Retailers nationwide are struggling to contain an escalation in petty shoplifting to organized sprees of large-scale theft that have cleared out entire shelves full of merchandise.
Target warned back in May that it was preparing to lose half a billion dollars due to rising theft in its stores nationwide.
“Organized retail crime and theft in general is an increasingly serious issue impacting many retailers. Based on the results from our most recent physical inventory cycle, the impact of theft on our shrink was meaningful to both our second-quarter results and our go-forward expectations for the balance of the year,” Ms. Hobart said.“Beyond shrink, we also took decisive action on excess product, particularly in the outdoor category, to allow us to bring in new receipts and ensure our inventory remains vibrant and well positioned,” she added.
Mr.
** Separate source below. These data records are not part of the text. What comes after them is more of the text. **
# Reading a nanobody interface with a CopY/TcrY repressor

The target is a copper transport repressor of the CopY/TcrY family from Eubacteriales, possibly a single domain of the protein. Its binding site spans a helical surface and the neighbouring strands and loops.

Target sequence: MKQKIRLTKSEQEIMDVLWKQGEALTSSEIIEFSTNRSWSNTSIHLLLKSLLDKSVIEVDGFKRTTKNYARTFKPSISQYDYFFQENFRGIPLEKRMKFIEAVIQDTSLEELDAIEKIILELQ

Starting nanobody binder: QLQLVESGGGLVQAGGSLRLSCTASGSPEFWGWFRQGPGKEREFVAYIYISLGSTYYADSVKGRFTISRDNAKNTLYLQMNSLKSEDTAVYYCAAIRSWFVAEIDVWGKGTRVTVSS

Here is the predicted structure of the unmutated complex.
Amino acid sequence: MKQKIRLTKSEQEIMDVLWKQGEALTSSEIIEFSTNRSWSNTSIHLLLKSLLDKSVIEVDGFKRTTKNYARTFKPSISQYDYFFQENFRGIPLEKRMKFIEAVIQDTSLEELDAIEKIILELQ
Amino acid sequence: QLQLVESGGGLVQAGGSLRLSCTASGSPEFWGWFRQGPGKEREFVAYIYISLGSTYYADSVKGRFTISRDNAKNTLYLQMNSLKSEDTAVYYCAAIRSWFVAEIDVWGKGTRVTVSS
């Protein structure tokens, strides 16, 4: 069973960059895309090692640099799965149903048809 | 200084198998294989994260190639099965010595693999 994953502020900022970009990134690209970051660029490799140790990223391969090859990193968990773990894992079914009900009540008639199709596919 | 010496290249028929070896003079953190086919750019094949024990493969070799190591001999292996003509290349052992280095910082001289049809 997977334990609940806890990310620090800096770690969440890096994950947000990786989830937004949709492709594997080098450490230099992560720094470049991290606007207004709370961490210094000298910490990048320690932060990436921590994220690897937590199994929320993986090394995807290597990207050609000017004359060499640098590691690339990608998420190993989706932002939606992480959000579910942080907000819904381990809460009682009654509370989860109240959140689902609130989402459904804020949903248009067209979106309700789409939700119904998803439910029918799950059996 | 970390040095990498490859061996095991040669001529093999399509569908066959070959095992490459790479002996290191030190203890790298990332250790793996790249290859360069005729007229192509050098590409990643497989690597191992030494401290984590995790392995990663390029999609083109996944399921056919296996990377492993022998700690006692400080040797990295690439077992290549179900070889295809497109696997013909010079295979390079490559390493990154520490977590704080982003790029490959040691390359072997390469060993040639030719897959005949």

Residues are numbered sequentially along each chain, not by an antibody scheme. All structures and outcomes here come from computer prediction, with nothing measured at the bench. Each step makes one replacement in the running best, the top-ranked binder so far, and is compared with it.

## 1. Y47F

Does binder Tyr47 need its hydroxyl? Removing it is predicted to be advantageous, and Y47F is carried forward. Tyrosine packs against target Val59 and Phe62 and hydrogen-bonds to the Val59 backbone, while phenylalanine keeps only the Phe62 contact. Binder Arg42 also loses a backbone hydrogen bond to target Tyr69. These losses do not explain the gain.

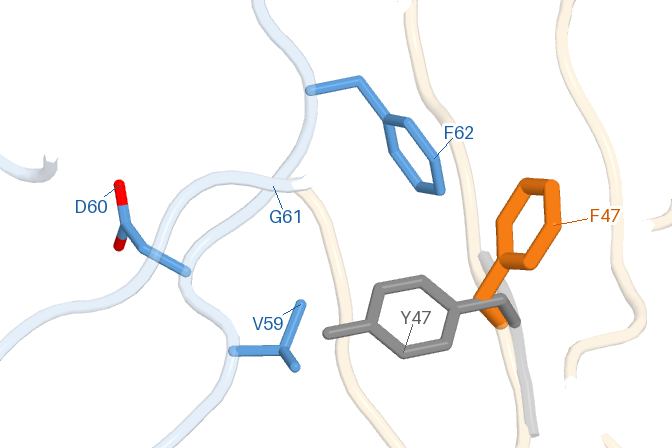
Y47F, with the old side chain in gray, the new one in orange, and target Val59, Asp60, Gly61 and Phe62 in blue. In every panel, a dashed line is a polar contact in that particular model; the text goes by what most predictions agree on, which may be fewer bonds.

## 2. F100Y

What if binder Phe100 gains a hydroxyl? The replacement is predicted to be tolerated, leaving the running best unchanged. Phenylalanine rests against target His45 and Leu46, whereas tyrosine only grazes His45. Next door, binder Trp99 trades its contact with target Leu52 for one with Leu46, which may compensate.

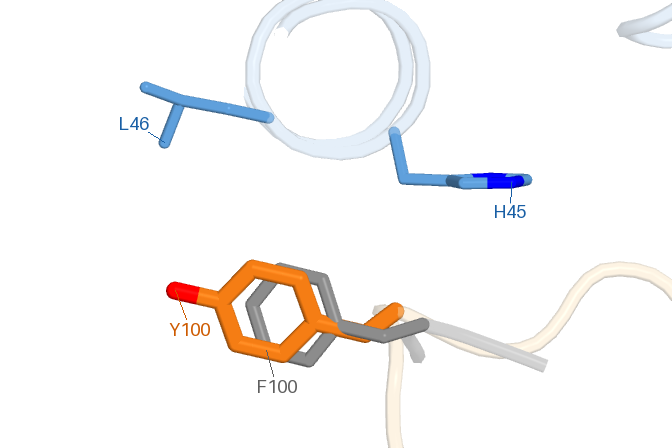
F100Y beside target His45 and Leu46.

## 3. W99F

Gupta noted that a physical inventory count was conducted annually by the company right before the school season, which led to the discovery of the elevated shrink levels.
The physical count allowed Dick’s to accurately quantify just how much of an impact the shrink had.
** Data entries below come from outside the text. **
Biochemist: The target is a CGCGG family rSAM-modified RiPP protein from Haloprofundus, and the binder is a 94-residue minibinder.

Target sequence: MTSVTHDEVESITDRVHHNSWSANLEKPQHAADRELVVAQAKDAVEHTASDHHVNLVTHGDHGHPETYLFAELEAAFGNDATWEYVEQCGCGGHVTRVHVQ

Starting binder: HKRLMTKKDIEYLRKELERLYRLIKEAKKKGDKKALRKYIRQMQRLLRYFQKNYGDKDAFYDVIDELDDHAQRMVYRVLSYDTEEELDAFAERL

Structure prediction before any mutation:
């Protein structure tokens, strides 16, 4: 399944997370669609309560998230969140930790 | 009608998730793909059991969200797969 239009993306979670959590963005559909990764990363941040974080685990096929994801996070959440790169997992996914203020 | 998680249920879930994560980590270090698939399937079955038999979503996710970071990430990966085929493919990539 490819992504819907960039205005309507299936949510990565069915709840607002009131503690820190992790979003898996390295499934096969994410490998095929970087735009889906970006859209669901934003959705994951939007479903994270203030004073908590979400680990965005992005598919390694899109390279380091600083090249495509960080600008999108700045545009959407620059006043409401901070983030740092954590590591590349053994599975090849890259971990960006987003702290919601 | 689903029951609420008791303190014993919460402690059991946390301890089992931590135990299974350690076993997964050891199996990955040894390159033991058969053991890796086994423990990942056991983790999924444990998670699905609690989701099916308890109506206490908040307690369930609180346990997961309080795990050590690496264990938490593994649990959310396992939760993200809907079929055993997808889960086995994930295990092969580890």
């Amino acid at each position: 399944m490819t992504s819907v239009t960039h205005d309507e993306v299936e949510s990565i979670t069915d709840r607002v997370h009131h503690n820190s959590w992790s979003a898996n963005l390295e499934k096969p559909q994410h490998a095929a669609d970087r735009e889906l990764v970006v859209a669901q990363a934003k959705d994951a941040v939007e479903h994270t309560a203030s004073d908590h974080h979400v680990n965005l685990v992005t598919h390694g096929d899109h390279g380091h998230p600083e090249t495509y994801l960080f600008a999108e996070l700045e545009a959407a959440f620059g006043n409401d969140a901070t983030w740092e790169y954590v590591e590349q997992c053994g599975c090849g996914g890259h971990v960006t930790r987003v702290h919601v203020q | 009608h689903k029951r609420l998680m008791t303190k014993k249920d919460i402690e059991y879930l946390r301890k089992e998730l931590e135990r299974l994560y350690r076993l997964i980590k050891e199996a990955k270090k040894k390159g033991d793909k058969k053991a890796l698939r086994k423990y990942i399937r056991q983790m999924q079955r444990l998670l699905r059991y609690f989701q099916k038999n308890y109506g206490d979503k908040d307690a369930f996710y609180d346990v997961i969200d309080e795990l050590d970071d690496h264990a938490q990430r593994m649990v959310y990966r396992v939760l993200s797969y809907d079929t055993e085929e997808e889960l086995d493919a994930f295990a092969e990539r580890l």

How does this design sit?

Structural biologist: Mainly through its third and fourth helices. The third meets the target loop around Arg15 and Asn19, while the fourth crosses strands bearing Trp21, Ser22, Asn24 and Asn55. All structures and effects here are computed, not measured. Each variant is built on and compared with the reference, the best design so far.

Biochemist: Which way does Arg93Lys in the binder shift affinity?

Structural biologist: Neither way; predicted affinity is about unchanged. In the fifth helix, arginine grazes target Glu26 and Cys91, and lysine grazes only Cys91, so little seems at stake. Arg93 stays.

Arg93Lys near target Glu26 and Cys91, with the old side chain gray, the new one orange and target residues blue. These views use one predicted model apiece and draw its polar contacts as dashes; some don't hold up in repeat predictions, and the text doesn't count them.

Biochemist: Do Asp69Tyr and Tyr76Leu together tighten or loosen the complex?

“The biggest impact in terms of the surprise for the second quarter primarily came from shrink,” the CFO told analysts.
“We thought we had adequately reserved for it. However, the number of incidents and the organized retail crime impact came in significantly higher than we anticipated and that impacted our second-quarter results as well,” he added.
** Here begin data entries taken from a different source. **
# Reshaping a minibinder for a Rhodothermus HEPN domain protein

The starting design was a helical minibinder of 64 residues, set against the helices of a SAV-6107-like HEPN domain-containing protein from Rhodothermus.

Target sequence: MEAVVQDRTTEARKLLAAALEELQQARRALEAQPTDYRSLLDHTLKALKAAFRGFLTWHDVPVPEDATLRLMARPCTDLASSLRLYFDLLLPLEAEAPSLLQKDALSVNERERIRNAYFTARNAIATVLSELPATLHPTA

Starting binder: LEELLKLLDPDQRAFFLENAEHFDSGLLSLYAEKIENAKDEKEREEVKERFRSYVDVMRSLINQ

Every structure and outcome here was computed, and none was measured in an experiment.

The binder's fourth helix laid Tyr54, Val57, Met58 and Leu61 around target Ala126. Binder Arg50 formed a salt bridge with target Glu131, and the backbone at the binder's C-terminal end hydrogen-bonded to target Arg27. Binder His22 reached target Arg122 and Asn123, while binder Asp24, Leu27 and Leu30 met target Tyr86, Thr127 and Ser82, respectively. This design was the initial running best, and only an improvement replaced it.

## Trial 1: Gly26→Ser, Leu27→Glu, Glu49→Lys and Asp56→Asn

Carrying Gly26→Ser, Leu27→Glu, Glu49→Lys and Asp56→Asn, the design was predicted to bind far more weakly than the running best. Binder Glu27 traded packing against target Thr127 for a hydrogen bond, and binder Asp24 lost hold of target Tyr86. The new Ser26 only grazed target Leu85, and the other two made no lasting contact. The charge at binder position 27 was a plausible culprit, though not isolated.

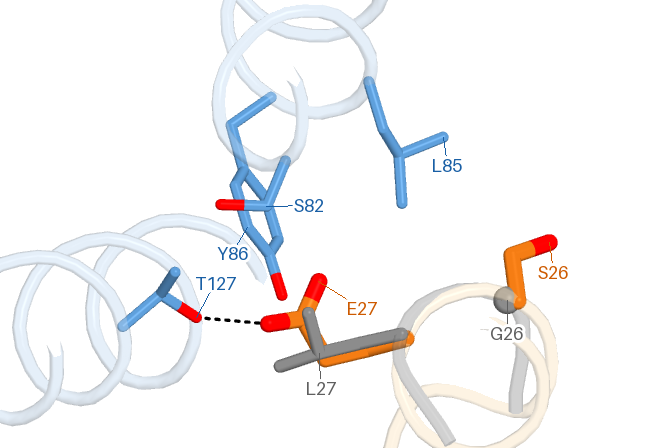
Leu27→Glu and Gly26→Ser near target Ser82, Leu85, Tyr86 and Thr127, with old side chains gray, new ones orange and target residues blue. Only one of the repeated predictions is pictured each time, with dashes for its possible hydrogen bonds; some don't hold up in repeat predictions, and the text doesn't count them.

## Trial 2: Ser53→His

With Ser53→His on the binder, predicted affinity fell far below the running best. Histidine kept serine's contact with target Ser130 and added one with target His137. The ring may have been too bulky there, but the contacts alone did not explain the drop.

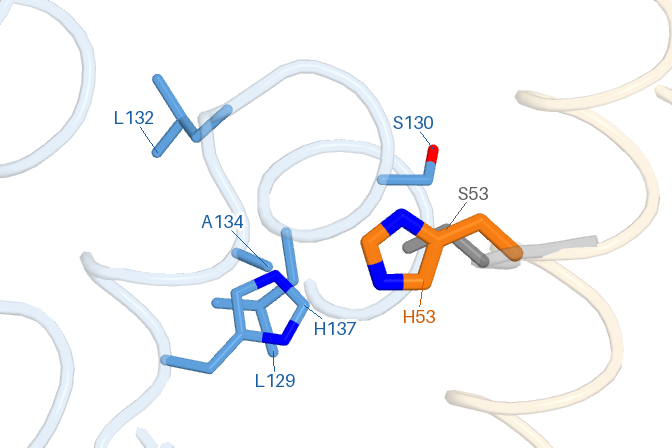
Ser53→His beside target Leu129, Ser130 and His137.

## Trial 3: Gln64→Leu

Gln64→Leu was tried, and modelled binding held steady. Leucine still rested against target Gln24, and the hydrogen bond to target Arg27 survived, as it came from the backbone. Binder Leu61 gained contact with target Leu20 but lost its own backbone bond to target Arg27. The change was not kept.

Shrink hurt Dick’s total gross margins from the period from the end of March through July by about 0.85 percentage points.
“This is not just a Dick’s Sporting Goods challenge. This is a collective retail challenge,” Mr. Gupta said, adding that “for now, for the near term, we do anticipate this will remain with us.”
Company Also Faces Losses From Excess Inventory
However, more losses came from the moves it took to clear out excess store inventories than increased thefts.Aggressive markdowns have been instituted to clear out overstocked outdoor products, which has added to the diminished profit forecast, while expecting more inventory losses to shrink, according to the report.
The markdown had cut into its gross margin in the second quarter by about 1.7 percent, said Chief Financial Officer Navdeep Gupta on a call with analysts.
Overall, inventories fell about 5 percent in the quarter compared with the year-ago period.
Its previously issued earnings guidance, which ran between $12.90–13.80 a share, was amended to an expected $11.33–12.13 per share for the rest of the year, according to the report.
Still, despite the profit losses in the last quarter, Dick’s is anticipating an increase in gross margins for 2023 when compared to 2022.
Sporting Goods Retailer Remains Upbeat Amid Recent Staff Cutbacks
Despite the losses, Dick’s executive chairman, Ed Stack, tried to put a good face on the latest results.“We are extremely excited about the future of our business. Our newest DICK‘S concepts, DICK’S House of Sport and our next generation 50,000-square foot DICK'S store, are yielding powerful results. We haven’t seen growth opportunities like these since we went public in the early 2000s,” Mr. Stack said in a press release.
The retailer will also streamline its business optimization, and reinvest in different parts of the business, by announcing cuts in less than 1 percent of its global workforce, primarily in customer support.
The cuts primarily impacted office roles and accounted for less than 10 percent of corporate positions, Mr. Stack told shareholders.
The cutbacks are expected to save the company about $20 million in severance expenses in the next quarter and may lead to additional one-time charges of $25–50 million.
Mr. Stack said that the cuts were not a cost-saving measure but rather an attempt to reallocate resources.
“We are going to reinvest all of these dollars back into talent and the technology that we want,” he said, explaining that it "was not a cost-cutting move.”